Friday, 14 August 2020

Intel Makes it Official: Hybrid CPU Cores Arrive With Alder Lake

One of the whispers we’ve heard about Alder Lake since it started making waves in the rumor mill is that this new CPU will offer a mixture of small and large cores. When these rumors initially surfaced (presumably from wherever they’d been milling around), there was some suspicion that Intel might be trying to match AMD’s recent Ryzen 3000 core counts with a combination of high-end Core and low-end Atom CPU cores.

At its Architecture Day this week, Intel confirmed that it would deploy a mixture of small and large cores in its Alder Lake silicon, but the point of the initiative isn’t to try and claim an 8+8 CPU core can match the performance of a 16-core chip. Instead, this is a move Intel is making to improve overall CPU power efficiency.

I don’t think we should count on Lakefield as a strong comparison for Alder Lake, but I wanted to put some context around the conversation. According to Intel, hybridizing Lakefield with a mixture of big and small cores resulted in a superior balance of performance and efficiency than either could achieve independently. The white boxes refer to improvements over the previous generation, while the blue boxes refer to gains compared to a hypothetical chip with only Tremont cores. What Intel is saying is that by combining the two types of CPU it gets better overall results than relying on either alone.

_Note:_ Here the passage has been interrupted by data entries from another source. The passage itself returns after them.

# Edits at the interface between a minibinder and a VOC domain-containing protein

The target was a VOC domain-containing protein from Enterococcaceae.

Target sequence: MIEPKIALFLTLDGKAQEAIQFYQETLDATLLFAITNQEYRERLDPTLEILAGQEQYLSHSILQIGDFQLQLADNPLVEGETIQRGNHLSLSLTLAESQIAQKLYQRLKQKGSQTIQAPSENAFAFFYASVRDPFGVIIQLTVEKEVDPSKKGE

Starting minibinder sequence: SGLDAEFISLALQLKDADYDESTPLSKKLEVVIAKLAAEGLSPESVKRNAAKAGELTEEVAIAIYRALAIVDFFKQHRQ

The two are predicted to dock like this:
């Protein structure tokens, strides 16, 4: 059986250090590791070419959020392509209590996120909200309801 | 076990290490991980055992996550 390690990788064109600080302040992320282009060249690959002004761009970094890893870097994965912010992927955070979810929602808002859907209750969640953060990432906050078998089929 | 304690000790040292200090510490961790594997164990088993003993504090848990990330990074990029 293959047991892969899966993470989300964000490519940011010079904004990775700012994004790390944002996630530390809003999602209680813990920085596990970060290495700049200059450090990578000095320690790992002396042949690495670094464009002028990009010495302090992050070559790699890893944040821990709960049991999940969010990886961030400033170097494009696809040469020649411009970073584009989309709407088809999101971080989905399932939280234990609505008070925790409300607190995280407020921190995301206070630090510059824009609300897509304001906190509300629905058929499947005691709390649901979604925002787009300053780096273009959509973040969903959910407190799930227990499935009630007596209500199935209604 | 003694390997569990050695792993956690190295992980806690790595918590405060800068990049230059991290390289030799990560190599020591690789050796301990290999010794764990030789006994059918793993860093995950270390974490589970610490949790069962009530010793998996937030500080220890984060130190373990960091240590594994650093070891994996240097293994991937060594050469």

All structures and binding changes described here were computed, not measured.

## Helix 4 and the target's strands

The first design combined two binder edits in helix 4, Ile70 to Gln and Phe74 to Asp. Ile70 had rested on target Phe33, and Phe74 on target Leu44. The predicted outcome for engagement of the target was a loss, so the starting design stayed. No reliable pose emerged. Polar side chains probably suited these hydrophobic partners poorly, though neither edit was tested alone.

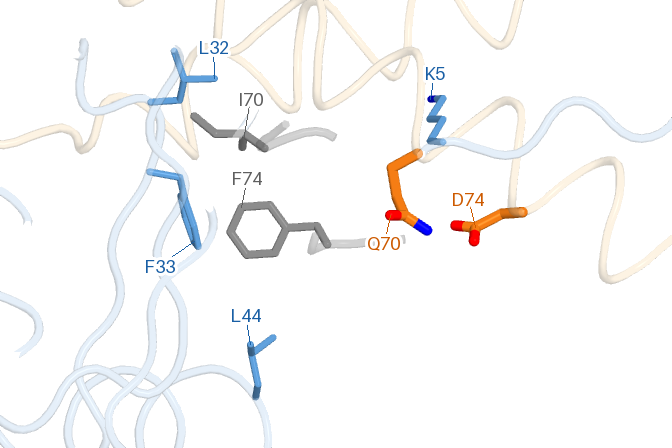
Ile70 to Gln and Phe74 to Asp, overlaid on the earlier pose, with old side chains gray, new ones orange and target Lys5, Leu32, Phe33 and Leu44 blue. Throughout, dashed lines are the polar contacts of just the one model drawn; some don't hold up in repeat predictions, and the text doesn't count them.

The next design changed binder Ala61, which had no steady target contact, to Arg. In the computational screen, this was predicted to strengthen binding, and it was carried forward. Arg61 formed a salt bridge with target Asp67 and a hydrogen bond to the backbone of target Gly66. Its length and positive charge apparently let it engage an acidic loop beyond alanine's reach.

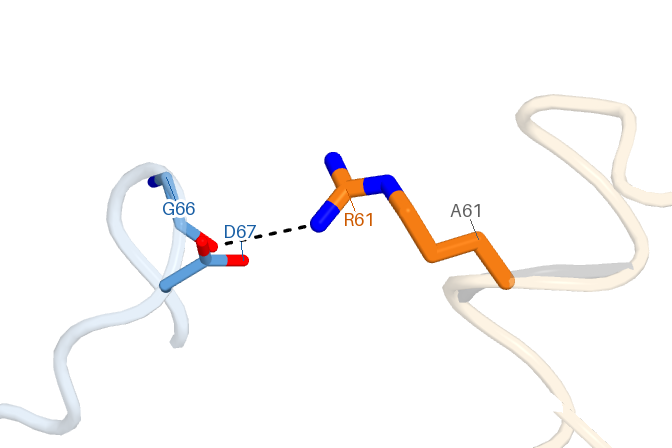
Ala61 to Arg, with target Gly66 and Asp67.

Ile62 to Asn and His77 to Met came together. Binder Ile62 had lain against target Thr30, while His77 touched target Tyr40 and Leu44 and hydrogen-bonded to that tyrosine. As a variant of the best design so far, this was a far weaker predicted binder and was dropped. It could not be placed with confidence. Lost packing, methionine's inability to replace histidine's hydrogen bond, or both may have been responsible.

That’s a total repudiation of what Intel thought roughly a decade ago, when the company predicted that a big.Little approach like ARM was taking would prove to be substandard to its own implementation of DVFS (Dynamic Voltage and Frequency Scaling). Intel isn’t the only company that is at least curious about the idea; AMD has filed a patent application for an approach to switching between CPUs based on the current instructions the CPU is asked to execute.

Adding support for these features will require Microsoft to add some advanced scheduling capabilities to Windows that have heretofore been reserved for its ARM OS, though Lakefield requires such capabilities in any case.

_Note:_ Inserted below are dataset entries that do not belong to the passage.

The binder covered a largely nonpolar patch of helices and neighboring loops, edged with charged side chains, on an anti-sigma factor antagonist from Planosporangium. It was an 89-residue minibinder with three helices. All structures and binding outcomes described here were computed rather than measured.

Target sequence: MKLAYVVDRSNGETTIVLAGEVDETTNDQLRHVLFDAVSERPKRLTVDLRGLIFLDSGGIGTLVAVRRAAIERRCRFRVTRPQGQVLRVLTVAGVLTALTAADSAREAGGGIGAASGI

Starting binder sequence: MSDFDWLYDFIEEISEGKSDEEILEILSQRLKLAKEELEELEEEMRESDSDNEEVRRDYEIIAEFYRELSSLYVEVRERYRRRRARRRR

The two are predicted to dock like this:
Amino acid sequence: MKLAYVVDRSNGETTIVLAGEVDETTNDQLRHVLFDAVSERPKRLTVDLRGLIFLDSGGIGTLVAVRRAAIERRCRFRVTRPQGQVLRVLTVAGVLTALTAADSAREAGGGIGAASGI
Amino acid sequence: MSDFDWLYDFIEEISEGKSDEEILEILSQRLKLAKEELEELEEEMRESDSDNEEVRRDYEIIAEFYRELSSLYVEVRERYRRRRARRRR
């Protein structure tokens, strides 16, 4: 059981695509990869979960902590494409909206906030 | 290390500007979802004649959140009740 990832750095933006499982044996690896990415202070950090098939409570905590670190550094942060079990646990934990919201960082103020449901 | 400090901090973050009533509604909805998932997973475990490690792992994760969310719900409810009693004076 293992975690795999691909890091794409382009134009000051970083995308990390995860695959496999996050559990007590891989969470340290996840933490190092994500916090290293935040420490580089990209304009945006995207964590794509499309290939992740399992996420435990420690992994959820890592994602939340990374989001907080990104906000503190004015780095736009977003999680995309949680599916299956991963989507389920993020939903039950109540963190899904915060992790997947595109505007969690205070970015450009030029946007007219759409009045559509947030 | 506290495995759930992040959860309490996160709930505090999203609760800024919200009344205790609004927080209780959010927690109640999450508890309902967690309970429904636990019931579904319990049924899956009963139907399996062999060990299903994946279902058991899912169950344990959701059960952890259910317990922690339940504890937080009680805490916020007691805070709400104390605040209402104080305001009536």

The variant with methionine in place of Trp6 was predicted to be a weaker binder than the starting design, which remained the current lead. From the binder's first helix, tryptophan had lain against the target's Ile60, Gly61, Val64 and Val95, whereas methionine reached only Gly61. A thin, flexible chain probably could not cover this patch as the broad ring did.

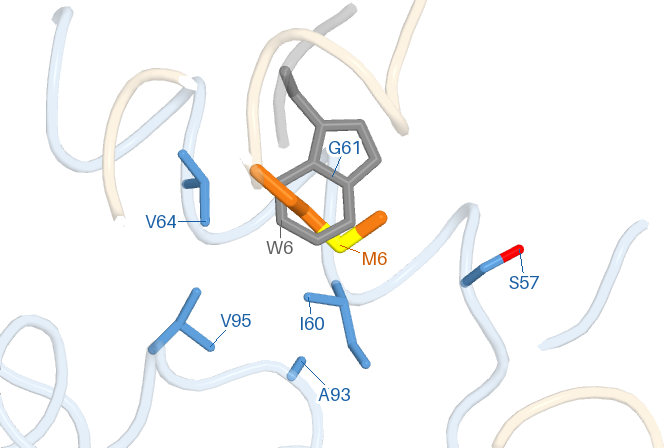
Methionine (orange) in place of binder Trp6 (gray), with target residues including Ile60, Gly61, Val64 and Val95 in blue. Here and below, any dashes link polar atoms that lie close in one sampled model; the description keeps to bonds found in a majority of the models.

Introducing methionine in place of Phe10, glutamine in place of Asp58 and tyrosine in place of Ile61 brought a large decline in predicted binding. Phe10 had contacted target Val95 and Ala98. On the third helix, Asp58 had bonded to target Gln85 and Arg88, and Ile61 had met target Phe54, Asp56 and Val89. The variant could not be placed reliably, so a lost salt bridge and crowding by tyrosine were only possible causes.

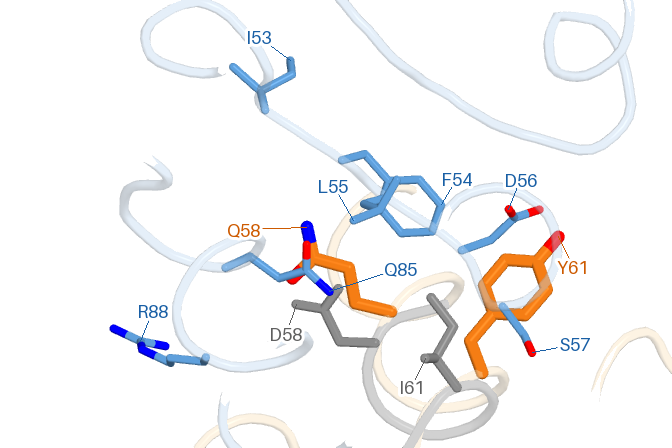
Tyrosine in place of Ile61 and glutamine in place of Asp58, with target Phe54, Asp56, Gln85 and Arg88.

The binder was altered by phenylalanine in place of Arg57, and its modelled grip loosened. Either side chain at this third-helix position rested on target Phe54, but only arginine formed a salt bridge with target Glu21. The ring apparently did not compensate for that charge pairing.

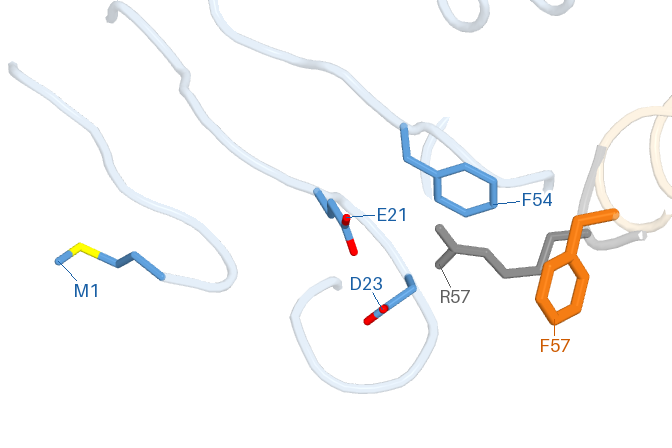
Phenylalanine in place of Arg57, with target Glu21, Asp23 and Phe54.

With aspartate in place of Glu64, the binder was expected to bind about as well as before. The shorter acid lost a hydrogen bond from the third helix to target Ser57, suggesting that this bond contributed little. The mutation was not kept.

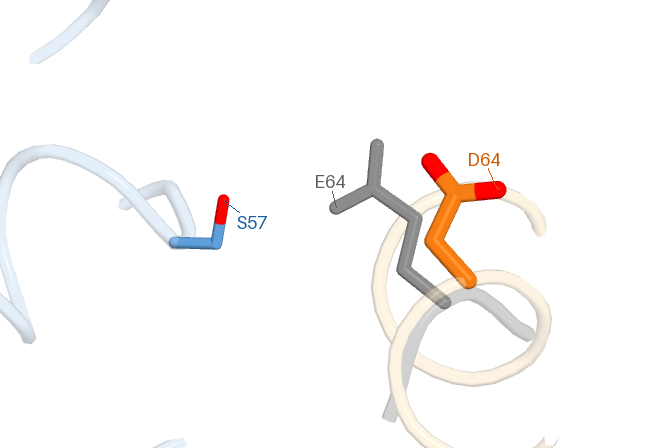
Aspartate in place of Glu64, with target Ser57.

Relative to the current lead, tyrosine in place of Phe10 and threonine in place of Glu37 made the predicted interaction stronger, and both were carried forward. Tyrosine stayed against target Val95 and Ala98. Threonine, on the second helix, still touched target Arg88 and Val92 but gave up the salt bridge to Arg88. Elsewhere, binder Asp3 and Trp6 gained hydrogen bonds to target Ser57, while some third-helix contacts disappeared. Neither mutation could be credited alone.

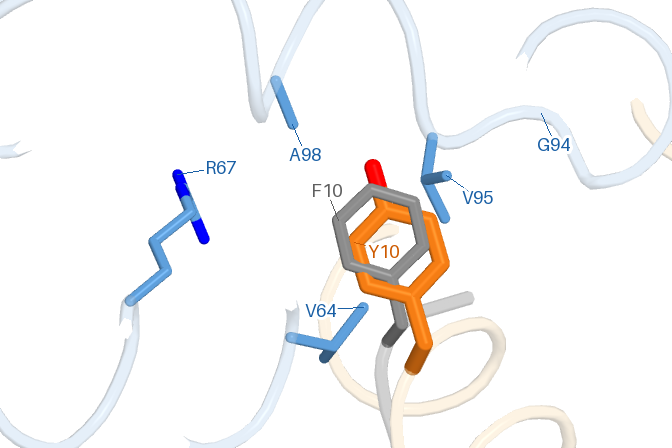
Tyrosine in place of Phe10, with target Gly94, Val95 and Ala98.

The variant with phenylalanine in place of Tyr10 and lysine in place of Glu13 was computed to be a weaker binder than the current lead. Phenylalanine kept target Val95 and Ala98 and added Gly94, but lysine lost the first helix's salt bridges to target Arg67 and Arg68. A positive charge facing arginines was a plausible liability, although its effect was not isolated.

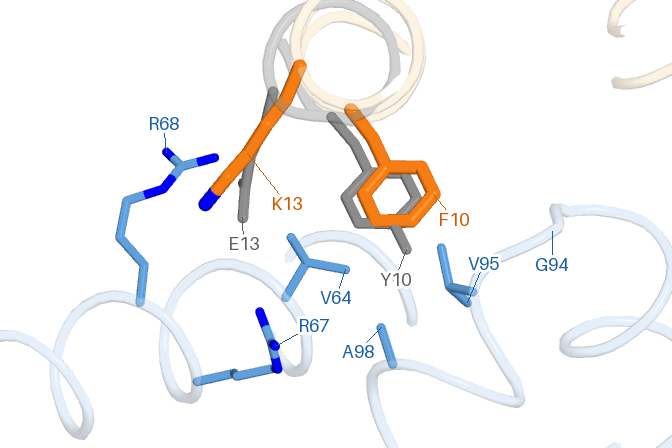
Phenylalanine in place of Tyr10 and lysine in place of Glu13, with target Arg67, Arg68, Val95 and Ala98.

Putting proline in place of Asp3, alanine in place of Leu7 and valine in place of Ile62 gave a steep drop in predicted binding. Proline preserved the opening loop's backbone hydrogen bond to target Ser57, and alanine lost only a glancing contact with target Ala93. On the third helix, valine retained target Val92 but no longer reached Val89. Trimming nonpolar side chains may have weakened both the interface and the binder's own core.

In mobile, there’s a straightforward use for these cores — they can reduce power consumption compared with a traditional big core, improving battery life. What good will they prove to be on desktop? I’m genuinely not sure, but I’ve got some ideas. According to Intel, its next-generation Gracemont core will add some type of vector performance capability.

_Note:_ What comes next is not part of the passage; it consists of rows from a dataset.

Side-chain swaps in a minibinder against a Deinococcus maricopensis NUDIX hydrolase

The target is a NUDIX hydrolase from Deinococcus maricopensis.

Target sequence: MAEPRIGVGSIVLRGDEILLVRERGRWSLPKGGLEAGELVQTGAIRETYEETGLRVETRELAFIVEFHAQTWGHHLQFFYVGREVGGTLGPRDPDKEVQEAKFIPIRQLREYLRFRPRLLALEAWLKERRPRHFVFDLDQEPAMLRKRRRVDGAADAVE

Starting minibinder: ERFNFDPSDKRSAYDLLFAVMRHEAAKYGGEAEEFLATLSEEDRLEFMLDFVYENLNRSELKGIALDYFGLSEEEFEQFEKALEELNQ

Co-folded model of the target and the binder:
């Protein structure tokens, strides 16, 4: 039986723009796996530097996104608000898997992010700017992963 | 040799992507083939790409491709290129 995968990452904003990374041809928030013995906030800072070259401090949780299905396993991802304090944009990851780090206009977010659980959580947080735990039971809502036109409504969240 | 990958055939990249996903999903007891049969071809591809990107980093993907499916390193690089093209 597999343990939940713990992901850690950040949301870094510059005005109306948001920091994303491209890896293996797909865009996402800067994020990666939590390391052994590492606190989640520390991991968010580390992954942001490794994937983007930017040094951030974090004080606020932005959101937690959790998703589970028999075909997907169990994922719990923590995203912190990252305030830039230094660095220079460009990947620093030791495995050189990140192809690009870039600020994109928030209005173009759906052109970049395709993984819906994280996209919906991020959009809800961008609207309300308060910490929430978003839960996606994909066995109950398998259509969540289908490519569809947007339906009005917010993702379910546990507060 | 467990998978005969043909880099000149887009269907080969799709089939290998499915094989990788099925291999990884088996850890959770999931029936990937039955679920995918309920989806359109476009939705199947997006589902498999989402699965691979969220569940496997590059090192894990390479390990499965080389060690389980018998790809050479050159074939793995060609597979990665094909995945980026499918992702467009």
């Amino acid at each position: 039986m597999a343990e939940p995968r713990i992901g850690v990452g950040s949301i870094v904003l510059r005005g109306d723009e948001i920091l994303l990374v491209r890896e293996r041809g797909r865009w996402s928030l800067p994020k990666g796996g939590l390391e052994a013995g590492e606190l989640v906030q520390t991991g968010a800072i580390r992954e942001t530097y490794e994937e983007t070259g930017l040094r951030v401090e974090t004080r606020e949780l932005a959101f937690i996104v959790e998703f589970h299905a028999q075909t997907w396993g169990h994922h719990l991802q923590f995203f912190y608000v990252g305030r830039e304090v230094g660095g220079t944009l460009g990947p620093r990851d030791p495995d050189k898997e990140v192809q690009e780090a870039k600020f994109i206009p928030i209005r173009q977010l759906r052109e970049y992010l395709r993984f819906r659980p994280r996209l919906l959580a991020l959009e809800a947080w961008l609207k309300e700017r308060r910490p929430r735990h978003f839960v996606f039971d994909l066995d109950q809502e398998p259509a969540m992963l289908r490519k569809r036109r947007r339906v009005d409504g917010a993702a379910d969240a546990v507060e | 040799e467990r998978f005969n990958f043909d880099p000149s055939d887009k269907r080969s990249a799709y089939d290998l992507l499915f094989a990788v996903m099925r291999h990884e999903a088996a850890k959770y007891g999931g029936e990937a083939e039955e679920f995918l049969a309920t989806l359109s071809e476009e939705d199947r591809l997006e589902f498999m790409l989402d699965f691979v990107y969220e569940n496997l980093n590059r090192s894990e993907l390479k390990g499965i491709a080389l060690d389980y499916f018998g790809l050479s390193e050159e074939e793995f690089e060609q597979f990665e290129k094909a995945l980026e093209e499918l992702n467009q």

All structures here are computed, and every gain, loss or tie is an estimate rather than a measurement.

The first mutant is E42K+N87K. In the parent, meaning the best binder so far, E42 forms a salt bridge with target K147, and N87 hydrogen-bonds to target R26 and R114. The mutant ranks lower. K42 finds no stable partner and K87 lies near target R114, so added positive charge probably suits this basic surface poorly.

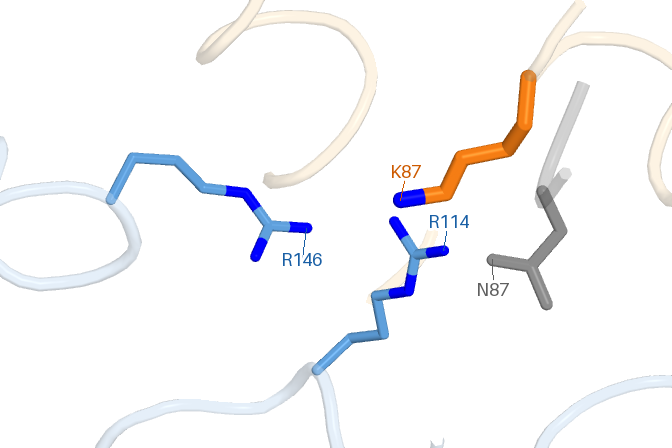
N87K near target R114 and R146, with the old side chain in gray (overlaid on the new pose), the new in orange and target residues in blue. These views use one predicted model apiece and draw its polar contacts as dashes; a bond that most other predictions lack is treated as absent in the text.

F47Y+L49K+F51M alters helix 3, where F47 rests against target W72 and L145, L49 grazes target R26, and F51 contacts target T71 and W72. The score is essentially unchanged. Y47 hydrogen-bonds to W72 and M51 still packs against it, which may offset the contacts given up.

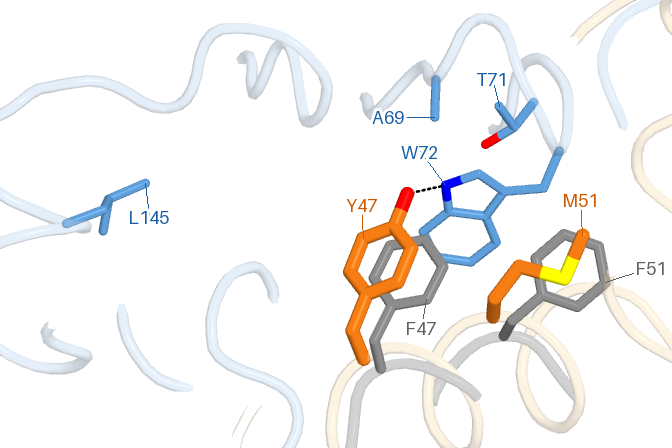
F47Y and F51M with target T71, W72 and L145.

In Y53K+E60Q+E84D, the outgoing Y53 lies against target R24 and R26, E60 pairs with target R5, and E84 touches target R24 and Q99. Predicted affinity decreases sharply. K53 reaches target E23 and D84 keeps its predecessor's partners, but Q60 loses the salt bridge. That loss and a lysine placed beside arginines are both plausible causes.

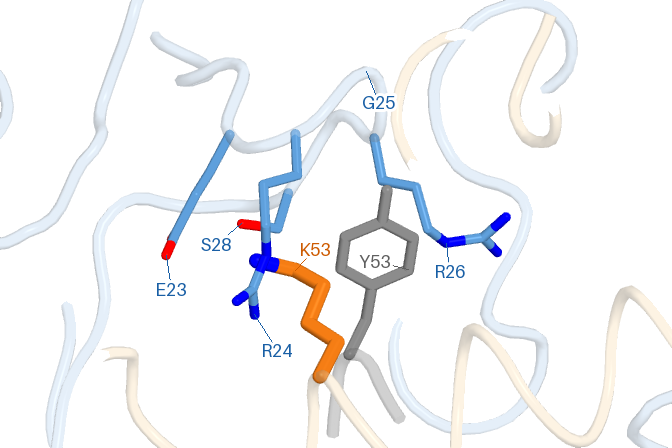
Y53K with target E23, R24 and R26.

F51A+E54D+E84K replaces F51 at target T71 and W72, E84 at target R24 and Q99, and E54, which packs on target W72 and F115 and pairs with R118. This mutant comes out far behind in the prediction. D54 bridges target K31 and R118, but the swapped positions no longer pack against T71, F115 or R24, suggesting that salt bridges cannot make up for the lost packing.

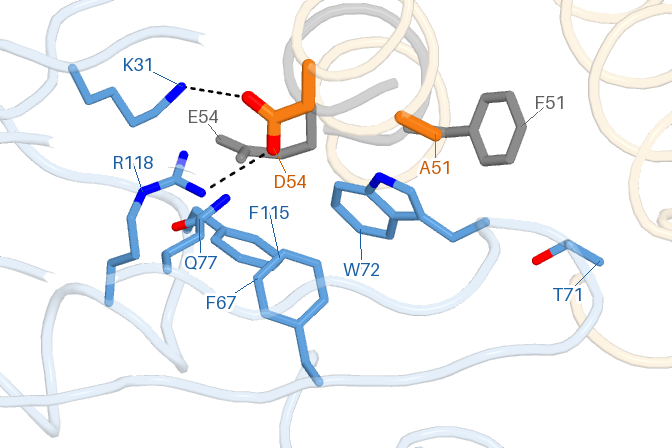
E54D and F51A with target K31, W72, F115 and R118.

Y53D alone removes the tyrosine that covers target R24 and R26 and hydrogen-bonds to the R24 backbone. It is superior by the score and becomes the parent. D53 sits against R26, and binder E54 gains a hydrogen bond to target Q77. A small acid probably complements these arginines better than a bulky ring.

Assume that’s a reference to AVX2, and it means Intel will have a low power core with what ought to be pretty good vector math performance. This is exactly the combination that won AMD’s Jaguar the Xbox One and PS4 SKUs. Pushing mid-level AVX2 workloads into the small cores could clear the larger CPUs for other tasks.

Ok, so why is that potentially helpful?

Because right now, Intel CPUs take a 10-12 percent clock speed hit if they enable AVX2 and ~1.25x if they use AVX-512. The impact is significant enough that developers are advised against lightly ‘seasoning’ code with AVX-512 — if you deploy it in the wrong way, you can actually penalize yourself by reducing your clock speed in other tasks by a larger amount than you gain from using AVX-512 for a small handful of operations.

Of course, making this kind of approach work would require much closer cooperation between OS and CPU than we currently see. During its event, Intel mentioned a hardware-aware scheduler block that Windows would presumably support and that might be used for assigning workloads depending on their execution characteristics. But even if the above scenario is wrong on the particulars, it’s an accurate model of how Intel, AMD, and other chip manufacturers increasingly think about performance. It’s not just a question of which architectural features your CPU supports, but where would it be most advantageous to run a workload given the current ambient conditions inside your specific PC and the various workloads it’s already running?

This sort of hand-in-glove operation is something we’ll achieve in stages rather than in one enormous leap. But to the extent that tighter OS/CPU communication can improve execution efficiency in any context, I’d expect to see chip manufacturers looking for ways to improve it. The old approach of using the same set of cores looks like its on its way out, long term.